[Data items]
=====

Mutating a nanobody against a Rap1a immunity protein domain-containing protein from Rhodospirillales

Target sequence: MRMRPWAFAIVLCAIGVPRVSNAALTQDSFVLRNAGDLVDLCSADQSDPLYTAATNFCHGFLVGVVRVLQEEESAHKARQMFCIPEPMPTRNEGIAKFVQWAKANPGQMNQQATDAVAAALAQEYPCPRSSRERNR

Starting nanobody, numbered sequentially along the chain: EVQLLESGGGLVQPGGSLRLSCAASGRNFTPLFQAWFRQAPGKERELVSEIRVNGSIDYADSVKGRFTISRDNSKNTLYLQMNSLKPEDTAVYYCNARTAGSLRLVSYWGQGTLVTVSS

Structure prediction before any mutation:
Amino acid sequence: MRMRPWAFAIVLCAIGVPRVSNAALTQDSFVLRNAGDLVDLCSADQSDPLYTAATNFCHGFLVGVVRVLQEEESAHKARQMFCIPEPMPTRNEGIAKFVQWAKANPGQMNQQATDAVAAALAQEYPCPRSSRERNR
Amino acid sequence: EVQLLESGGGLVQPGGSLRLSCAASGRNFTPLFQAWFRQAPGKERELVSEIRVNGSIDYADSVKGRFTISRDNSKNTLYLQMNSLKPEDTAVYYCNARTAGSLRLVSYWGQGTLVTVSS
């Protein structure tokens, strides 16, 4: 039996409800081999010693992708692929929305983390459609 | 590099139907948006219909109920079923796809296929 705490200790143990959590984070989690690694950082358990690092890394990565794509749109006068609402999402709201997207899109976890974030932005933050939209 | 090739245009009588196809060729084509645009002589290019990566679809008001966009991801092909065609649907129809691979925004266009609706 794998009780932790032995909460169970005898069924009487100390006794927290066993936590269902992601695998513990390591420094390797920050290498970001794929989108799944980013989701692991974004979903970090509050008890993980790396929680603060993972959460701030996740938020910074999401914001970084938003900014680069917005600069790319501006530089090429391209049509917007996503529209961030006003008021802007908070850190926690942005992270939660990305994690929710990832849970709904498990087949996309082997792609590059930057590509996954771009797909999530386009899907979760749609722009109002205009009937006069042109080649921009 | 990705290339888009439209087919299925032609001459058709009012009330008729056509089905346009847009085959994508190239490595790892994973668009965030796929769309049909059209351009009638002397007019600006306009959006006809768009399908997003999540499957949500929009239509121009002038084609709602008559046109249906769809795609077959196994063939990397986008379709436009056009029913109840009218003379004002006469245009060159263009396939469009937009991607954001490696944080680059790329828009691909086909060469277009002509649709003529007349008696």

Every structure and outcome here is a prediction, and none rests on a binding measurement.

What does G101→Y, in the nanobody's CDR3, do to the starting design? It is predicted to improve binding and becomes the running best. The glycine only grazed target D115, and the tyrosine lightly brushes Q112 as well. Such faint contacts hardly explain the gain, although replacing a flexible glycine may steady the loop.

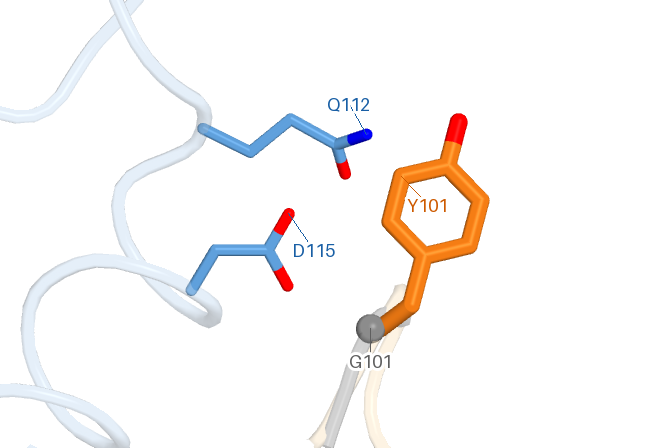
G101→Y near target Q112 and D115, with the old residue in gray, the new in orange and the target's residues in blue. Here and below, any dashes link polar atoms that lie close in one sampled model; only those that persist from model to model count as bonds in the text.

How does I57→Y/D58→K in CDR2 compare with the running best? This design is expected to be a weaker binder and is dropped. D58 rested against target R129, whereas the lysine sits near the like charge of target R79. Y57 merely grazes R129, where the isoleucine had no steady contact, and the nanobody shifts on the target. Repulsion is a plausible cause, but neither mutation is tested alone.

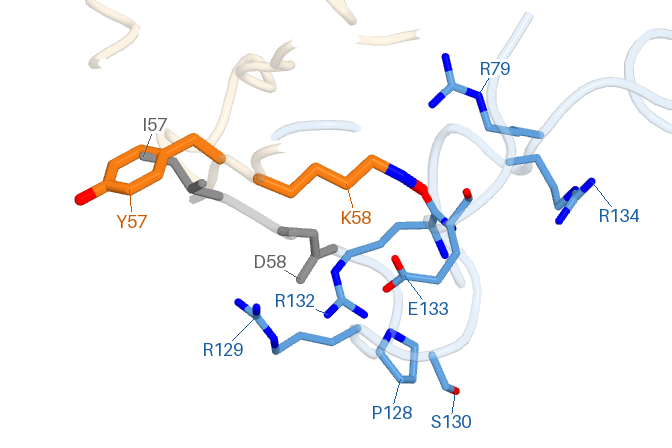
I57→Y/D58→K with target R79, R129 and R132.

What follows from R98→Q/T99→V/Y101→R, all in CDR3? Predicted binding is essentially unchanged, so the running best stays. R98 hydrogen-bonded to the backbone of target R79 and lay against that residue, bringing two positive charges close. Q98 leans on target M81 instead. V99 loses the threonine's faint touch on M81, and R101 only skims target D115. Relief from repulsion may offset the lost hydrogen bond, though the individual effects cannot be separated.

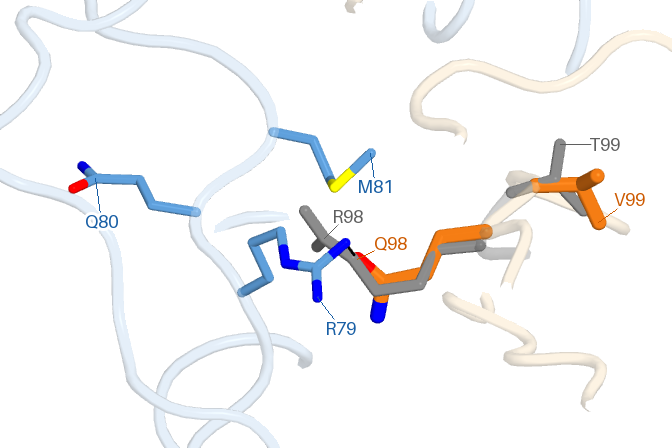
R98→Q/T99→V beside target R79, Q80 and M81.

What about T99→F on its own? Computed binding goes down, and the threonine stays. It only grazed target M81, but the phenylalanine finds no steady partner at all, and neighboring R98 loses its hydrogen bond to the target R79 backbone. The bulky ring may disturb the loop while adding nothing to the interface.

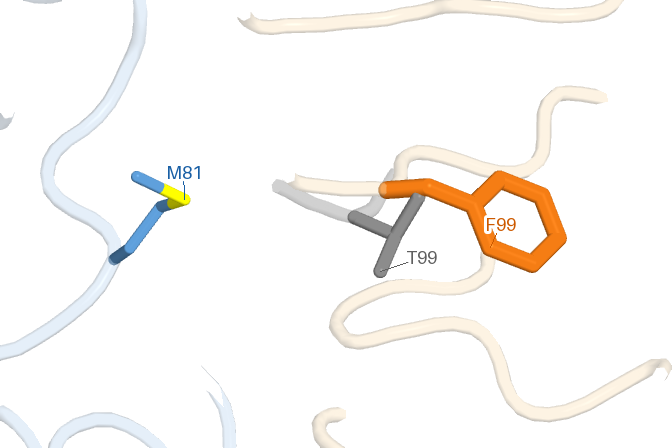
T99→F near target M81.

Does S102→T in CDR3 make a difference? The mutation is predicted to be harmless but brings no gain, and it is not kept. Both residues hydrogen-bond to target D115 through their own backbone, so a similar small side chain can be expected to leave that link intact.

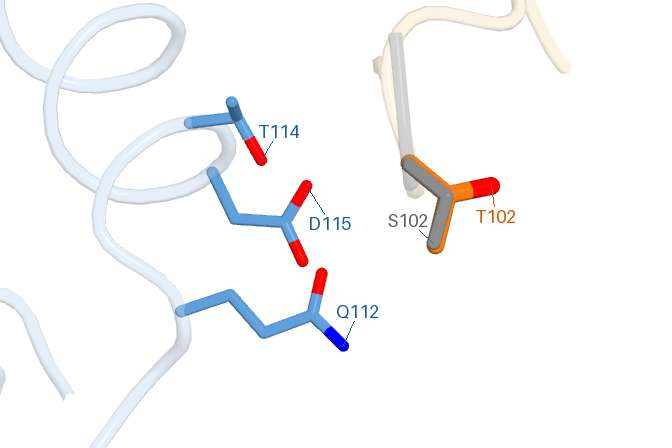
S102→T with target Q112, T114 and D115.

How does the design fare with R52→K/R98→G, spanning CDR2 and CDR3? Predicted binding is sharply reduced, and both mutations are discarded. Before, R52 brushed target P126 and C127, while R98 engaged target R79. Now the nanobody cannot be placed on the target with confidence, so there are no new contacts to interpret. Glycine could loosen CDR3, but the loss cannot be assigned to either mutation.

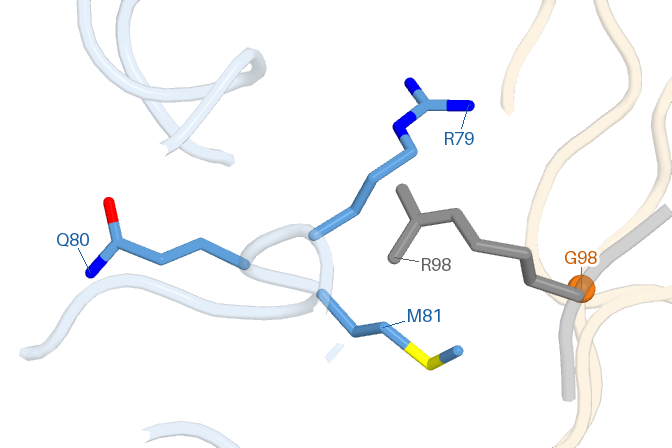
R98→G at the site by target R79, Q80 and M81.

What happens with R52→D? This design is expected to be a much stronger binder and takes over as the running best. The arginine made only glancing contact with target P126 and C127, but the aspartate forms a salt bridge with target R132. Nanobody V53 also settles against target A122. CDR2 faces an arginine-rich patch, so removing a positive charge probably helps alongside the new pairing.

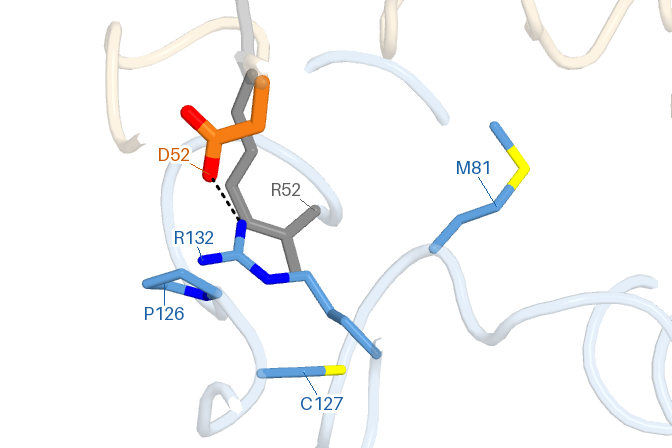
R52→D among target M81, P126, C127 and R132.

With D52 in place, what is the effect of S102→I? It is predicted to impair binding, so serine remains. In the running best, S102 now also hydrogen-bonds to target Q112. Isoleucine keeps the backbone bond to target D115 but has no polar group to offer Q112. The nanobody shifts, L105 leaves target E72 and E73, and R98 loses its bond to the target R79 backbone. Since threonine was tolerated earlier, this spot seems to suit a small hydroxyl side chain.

=====

# EXERCISE
Exactly how many lines of the data include the word "acid"? Reply with that number only.

# RESPONSE BOX
2